**WHAT TO PRODUCE**: Transcription, pictures excluded: write out the data below exactly.

**INPUT MATERIAL**:
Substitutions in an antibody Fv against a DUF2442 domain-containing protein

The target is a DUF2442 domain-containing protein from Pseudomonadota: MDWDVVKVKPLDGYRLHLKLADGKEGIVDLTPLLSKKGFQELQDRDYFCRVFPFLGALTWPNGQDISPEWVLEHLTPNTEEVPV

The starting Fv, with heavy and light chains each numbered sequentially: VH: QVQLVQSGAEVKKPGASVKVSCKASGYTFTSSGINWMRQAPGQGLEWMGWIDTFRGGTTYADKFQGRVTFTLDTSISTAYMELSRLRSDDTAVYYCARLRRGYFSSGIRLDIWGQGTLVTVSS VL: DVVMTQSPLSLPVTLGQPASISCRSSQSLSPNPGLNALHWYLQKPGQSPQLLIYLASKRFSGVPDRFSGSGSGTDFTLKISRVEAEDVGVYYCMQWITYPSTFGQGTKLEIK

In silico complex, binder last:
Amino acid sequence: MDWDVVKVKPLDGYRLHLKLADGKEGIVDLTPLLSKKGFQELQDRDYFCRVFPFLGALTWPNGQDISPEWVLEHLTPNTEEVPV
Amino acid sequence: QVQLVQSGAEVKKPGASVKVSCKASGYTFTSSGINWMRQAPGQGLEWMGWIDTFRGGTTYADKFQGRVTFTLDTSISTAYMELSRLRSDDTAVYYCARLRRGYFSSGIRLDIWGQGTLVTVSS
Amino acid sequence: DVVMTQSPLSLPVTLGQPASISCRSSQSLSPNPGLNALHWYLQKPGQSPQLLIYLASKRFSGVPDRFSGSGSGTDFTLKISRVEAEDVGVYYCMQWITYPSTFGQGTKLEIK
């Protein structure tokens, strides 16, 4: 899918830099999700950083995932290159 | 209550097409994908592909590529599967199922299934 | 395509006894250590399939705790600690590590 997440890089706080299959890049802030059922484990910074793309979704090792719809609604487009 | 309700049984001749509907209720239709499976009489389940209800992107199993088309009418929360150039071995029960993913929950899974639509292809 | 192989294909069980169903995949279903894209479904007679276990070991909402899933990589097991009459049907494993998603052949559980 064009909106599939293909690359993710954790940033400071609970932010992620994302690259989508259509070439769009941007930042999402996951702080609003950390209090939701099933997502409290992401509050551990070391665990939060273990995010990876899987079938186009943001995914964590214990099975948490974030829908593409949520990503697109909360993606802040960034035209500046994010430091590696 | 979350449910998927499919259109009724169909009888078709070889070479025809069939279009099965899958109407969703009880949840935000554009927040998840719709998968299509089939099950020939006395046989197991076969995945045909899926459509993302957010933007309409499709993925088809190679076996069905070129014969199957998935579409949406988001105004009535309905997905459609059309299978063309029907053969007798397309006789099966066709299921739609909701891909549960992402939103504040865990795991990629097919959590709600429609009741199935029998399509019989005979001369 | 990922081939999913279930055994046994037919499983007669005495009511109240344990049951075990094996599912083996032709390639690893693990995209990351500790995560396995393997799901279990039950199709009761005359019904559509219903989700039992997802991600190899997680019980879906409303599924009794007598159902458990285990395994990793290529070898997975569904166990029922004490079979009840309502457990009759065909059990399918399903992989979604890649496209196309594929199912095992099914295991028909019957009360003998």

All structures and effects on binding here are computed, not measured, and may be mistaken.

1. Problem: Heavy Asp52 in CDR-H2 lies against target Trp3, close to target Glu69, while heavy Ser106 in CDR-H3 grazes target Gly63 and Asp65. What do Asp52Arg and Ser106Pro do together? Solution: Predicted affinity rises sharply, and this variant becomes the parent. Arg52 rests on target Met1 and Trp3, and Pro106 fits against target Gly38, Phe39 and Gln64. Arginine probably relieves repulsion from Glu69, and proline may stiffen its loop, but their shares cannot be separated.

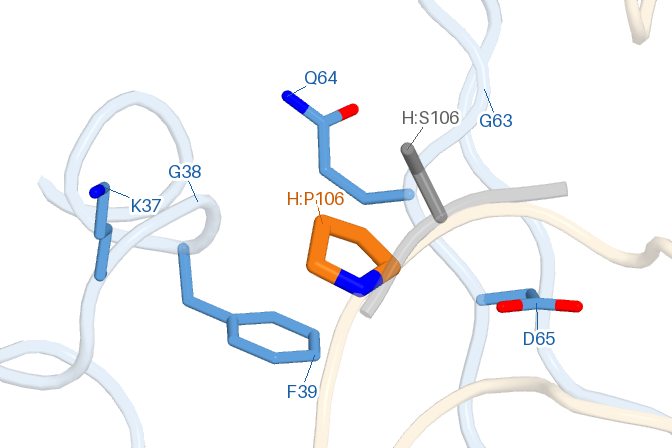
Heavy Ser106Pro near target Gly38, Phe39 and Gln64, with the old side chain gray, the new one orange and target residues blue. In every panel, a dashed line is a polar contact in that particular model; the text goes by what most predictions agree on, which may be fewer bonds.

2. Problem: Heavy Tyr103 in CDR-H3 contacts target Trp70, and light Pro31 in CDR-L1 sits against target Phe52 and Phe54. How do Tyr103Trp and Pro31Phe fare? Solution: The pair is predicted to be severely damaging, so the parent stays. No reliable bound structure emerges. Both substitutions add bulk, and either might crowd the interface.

**RESPONSE TO THIS EXERCISE**:
Substitutions in an antibody Fv against a DUF2442 domain-containing protein

The target is a DUF2442 domain-containing protein from Pseudomonadota: MDWDVVKVKPLDGYRLHLKLADGKEGIVDLTPLLSKKGFQELQDRDYFCRVFPFLGALTWPNGQDISPEWVLEHLTPNTEEVPV

The starting Fv, with heavy and light chains each numbered sequentially: VH: QVQLVQSGAEVKKPGASVKVSCKASGYTFTSSGINWMRQAPGQGLEWMGWIDTFRGGTTYADKFQGRVTFTLDTSISTAYMELSRLRSDDTAVYYCARLRRGYFSSGIRLDIWGQGTLVTVSS VL: DVVMTQSPLSLPVTLGQPASISCRSSQSLSPNPGLNALHWYLQKPGQSPQLLIYLASKRFSGVPDRFSGSGSGTDFTLKISRVEAEDVGVYYCMQWITYPSTFGQGTKLEIK

In silico complex, binder last:
Amino acid sequence: MDWDVVKVKPLDGYRLHLKLADGKEGIVDLTPLLSKKGFQELQDRDYFCRVFPFLGALTWPNGQDISPEWVLEHLTPNTEEVPV
Amino acid sequence: QVQLVQSGAEVKKPGASVKVSCKASGYTFTSSGINWMRQAPGQGLEWMGWIDTFRGGTTYADKFQGRVTFTLDTSISTAYMELSRLRSDDTAVYYCARLRRGYFSSGIRLDIWGQGTLVTVSS
Amino acid sequence: DVVMTQSPLSLPVTLGQPASISCRSSQSLSPNPGLNALHWYLQKPGQSPQLLIYLASKRFSGVPDRFSGSGSGTDFTLKISRVEAEDVGVYYCMQWITYPSTFGQGTKLEIK
């Protein structure tokens, strides 16, 4: 899918830099999700950083995932290159 | 209550097409994908592909590529599967199922299934 | 395509006894250590399939705790600690590590 997440890089706080299959890049802030059922484990910074793309979704090792719809609604487009 | 309700049984001749509907209720239709499976009489389940209800992107199993088309009418929360150039071995029960993913929950899974639509292809 | 192989294909069980169903995949279903894209479904007679276990070991909402899933990589097991009459049907494993998603052949559980 064009909106599939293909690359993710954790940033400071609970932010992620994302690259989508259509070439769009941007930042999402996951702080609003950390209090939701099933997502409290992401509050551990070391665990939060273990995010990876899987079938186009943001995914964590214990099975948490974030829908593409949520990503697109909360993606802040960034035209500046994010430091590696 | 979350449910998927499919259109009724169909009888078709070889070479025809069939279009099965899958109407969703009880949840935000554009927040998840719709998968299509089939099950020939006395046989197991076969995945045909899926459509993302957010933007309409499709993925088809190679076996069905070129014969199957998935579409949406988001105004009535309905997905459609059309299978063309029907053969007798397309006789099966066709299921739609909701891909549960992402939103504040865990795991990629097919959590709600429609009741199935029998399509019989005979001369 | 990922081939999913279930055994046994037919499983007669005495009511109240344990049951075990094996599912083996032709390639690893693990995209990351500790995560396995393997799901279990039950199709009761005359019904559509219903989700039992997802991600190899997680019980879906409303599924009794007598159902458990285990395994990793290529070898997975569904166990029922004490079979009840309502457990009759065909059990399918399903992989979604890649496209196309594929199912095992099914295991028909019957009360003998």

All structures and effects on binding here are computed, not measured, and may be mistaken.

1. Problem: Heavy Asp52 in CDR-H2 lies against target Trp3, close to target Glu69, while heavy Ser106 in CDR-H3 grazes target Gly63 and Asp65. What do Asp52Arg and Ser106Pro do together? Solution: Predicted affinity rises sharply, and this variant becomes the parent. Arg52 rests on target Met1 and Trp3, and Pro106 fits against target Gly38, Phe39 and Gln64. Arginine probably relieves repulsion from Glu69, and proline may stiffen its loop, but their shares cannot be separated.

Heavy Ser106Pro near target Gly38, Phe39 and Gln64, with the old side chain gray, the new one orange and target residues blue. In every panel, a dashed line is a polar contact in that particular model; the text goes by what most predictions agree on, which may be fewer bonds.

2. Problem: Heavy Tyr103 in CDR-H3 contacts target Trp70, and light Pro31 in CDR-L1 sits against target Phe52 and Phe54. How do Tyr103Trp and Pro31Phe fare? Solution: The pair is predicted to be severely damaging, so the parent stays. No reliable bound structure emerges. Both substitutions add bulk, and either might crowd the interface.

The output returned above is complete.